◆ **To do**: Your task is to quote the records from their first line through the line containing "The target was", with nothing added or left out.

◆ **Input data**:
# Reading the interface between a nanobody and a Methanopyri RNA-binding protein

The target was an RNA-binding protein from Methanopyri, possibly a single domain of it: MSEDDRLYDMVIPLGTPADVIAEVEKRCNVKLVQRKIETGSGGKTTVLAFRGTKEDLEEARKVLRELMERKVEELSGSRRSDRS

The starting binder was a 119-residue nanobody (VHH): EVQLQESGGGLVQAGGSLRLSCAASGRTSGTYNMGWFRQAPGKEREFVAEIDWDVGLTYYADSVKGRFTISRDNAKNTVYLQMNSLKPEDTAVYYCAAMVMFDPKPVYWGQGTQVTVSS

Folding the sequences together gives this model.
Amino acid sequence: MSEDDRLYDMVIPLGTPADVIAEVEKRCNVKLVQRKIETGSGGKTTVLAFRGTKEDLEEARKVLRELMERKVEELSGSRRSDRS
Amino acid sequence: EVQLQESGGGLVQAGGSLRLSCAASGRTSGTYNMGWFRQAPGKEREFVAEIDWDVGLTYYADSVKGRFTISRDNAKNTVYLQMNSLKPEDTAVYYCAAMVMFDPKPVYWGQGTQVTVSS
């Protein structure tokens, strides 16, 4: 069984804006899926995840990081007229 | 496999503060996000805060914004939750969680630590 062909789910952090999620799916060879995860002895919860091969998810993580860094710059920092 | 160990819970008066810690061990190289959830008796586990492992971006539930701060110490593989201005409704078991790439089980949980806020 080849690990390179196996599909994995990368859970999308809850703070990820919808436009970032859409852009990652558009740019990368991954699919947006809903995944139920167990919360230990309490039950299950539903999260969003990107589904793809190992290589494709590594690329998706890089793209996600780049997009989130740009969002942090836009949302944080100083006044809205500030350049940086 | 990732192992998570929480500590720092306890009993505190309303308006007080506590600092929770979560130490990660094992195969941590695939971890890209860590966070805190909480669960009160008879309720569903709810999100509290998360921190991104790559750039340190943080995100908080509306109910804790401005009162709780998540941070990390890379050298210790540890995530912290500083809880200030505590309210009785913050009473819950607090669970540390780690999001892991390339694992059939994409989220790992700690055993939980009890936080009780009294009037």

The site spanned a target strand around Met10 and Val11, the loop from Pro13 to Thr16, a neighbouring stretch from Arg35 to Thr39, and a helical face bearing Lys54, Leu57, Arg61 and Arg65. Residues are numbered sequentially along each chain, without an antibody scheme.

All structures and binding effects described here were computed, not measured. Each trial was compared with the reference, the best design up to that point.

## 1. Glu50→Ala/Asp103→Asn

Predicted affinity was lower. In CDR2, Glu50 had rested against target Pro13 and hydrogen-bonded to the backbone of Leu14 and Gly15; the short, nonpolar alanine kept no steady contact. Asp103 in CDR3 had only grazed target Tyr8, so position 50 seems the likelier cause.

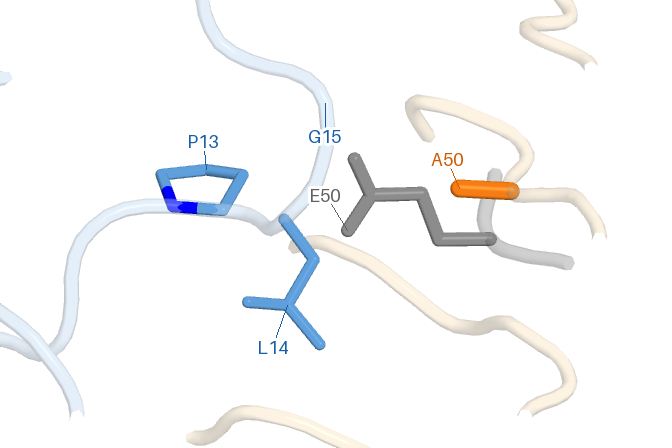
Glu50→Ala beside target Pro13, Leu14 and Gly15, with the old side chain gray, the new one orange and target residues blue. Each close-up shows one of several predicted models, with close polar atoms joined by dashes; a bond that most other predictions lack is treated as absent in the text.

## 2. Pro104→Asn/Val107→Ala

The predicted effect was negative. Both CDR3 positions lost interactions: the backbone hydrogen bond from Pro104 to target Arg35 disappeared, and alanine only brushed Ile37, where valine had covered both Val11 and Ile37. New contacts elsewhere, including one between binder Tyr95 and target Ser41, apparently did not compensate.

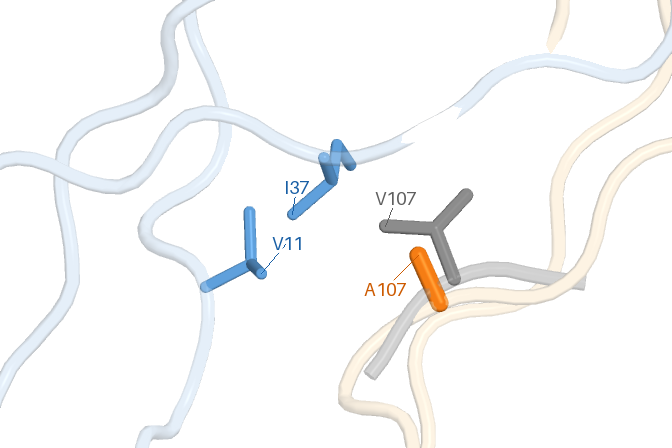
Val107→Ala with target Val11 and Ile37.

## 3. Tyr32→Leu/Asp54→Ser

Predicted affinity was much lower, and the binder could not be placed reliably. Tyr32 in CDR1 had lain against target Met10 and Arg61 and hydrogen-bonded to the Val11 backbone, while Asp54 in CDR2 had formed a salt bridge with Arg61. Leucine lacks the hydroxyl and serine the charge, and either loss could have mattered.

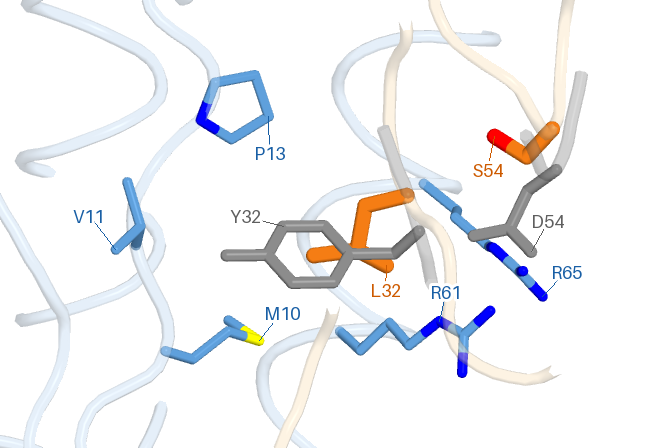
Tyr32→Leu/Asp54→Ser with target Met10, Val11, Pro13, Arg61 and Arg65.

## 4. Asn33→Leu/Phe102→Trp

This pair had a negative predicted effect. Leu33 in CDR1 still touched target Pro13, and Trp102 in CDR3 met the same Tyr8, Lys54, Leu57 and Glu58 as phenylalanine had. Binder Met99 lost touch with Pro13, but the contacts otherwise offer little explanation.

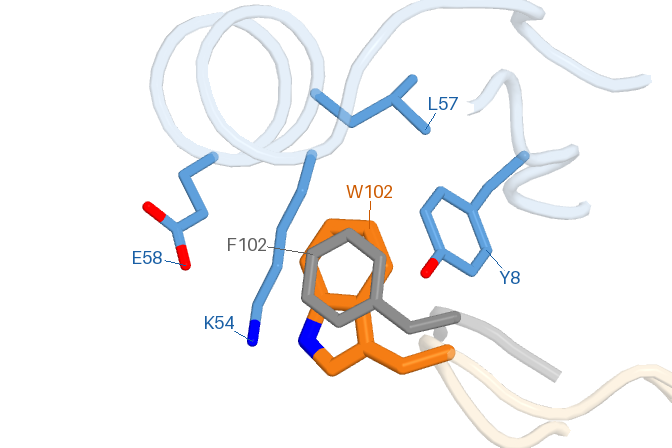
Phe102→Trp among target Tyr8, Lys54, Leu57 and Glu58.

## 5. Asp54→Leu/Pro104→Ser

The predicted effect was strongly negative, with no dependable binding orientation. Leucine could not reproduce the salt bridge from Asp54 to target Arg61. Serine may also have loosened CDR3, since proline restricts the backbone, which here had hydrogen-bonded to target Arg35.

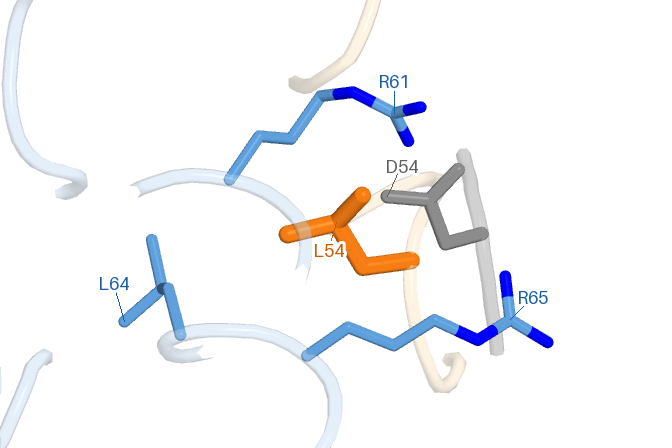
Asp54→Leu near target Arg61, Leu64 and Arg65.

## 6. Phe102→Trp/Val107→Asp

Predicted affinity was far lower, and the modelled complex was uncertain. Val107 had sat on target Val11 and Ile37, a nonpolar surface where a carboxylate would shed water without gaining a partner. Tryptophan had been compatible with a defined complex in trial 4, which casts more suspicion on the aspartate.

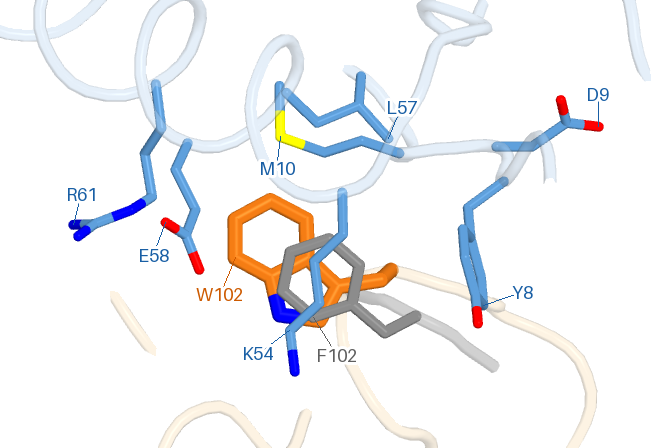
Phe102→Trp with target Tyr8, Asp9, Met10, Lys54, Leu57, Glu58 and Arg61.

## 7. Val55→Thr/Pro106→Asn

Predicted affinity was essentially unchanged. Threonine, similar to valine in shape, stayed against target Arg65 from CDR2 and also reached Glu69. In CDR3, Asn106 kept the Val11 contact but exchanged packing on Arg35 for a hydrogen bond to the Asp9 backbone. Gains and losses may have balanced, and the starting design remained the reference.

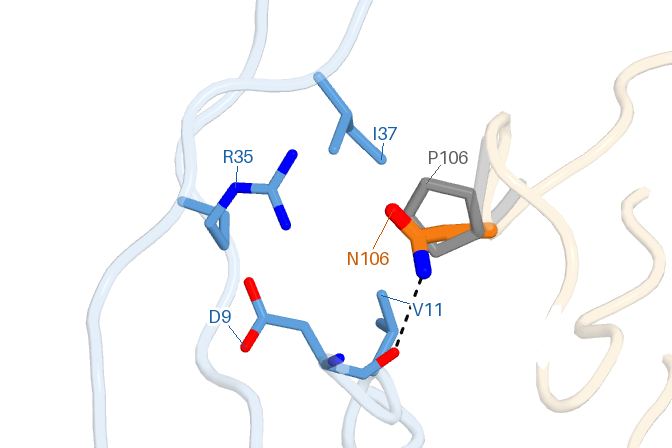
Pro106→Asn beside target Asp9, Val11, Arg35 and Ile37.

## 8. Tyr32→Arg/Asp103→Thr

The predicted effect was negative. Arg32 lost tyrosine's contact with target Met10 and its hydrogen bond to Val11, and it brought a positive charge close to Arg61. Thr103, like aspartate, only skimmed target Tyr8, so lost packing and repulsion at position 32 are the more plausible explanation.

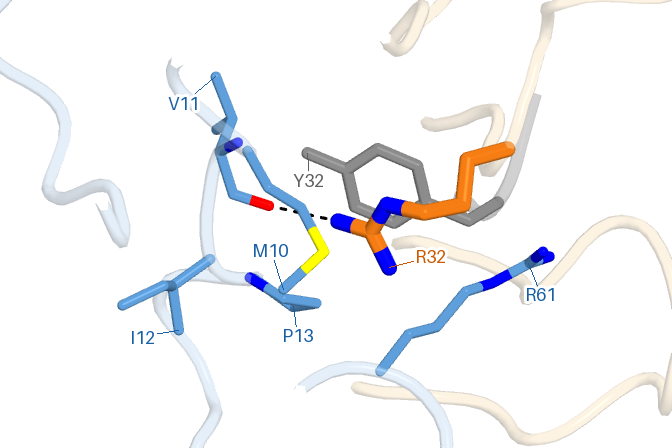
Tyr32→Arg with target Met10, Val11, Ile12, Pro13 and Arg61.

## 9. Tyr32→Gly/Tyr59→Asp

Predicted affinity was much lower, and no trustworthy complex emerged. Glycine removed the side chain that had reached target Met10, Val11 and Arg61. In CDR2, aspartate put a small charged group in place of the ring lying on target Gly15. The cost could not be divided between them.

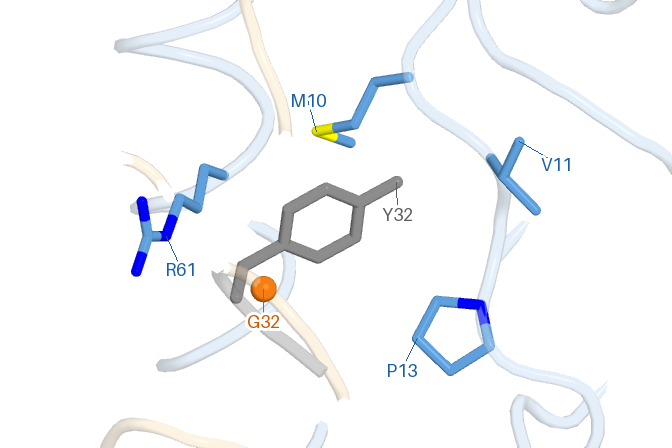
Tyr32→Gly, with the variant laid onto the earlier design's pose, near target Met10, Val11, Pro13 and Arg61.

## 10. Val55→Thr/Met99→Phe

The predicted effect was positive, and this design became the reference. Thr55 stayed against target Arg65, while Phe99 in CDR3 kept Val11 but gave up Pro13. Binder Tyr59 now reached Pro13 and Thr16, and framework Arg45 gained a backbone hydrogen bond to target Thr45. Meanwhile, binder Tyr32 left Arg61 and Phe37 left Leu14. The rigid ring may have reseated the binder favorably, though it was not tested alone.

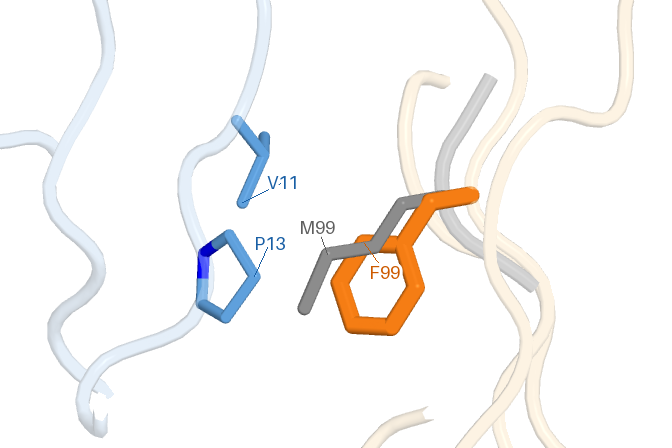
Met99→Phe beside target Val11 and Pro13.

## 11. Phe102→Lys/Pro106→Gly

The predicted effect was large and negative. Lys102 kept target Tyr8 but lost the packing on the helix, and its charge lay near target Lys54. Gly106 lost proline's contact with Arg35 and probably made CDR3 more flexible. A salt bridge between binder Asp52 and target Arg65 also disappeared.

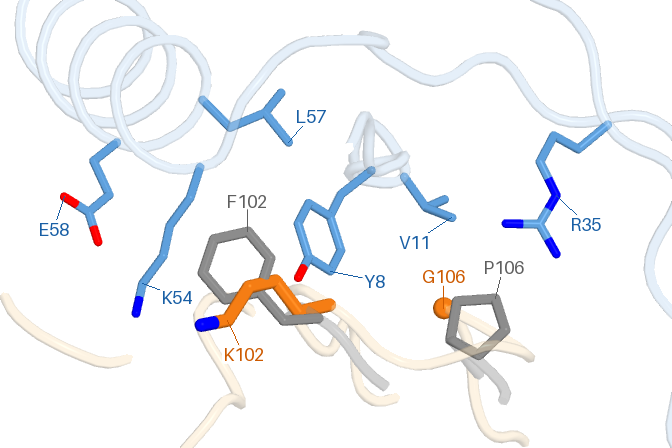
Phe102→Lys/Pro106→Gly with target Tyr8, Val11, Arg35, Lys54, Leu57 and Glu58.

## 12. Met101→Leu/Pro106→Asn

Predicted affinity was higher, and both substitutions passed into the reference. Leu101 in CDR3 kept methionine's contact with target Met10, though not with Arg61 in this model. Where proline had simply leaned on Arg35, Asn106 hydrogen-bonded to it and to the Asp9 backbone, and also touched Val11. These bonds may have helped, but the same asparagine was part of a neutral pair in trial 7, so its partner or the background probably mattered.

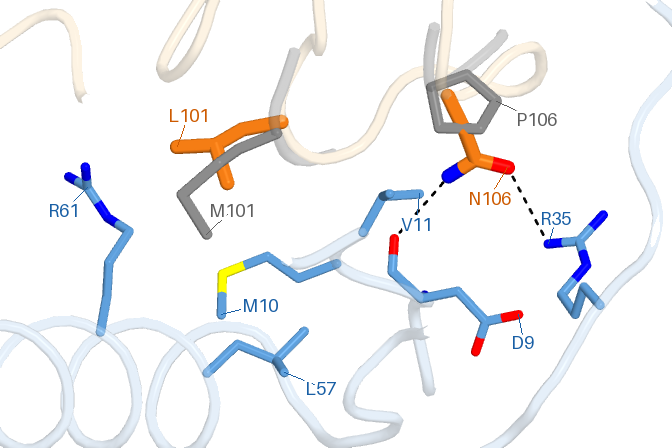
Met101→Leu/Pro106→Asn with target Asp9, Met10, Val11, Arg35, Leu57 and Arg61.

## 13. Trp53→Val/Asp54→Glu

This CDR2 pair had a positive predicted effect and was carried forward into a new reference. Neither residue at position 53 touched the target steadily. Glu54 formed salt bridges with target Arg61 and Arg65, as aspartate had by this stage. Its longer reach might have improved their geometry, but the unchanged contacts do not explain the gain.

◆ **Answer to this problem**:
# Reading the interface between a nanobody and a Methanopyri RNA-binding protein

The target was an RNA-binding protein from Methanopyri, possibly a single domain of it: MSEDDRLYDMVIPLGTPADVIAEVEKRCNVKLVQRKIETGSGGKTTVLAFRGTKEDLEEARKVLRELMERKVEELSGSRRSDRS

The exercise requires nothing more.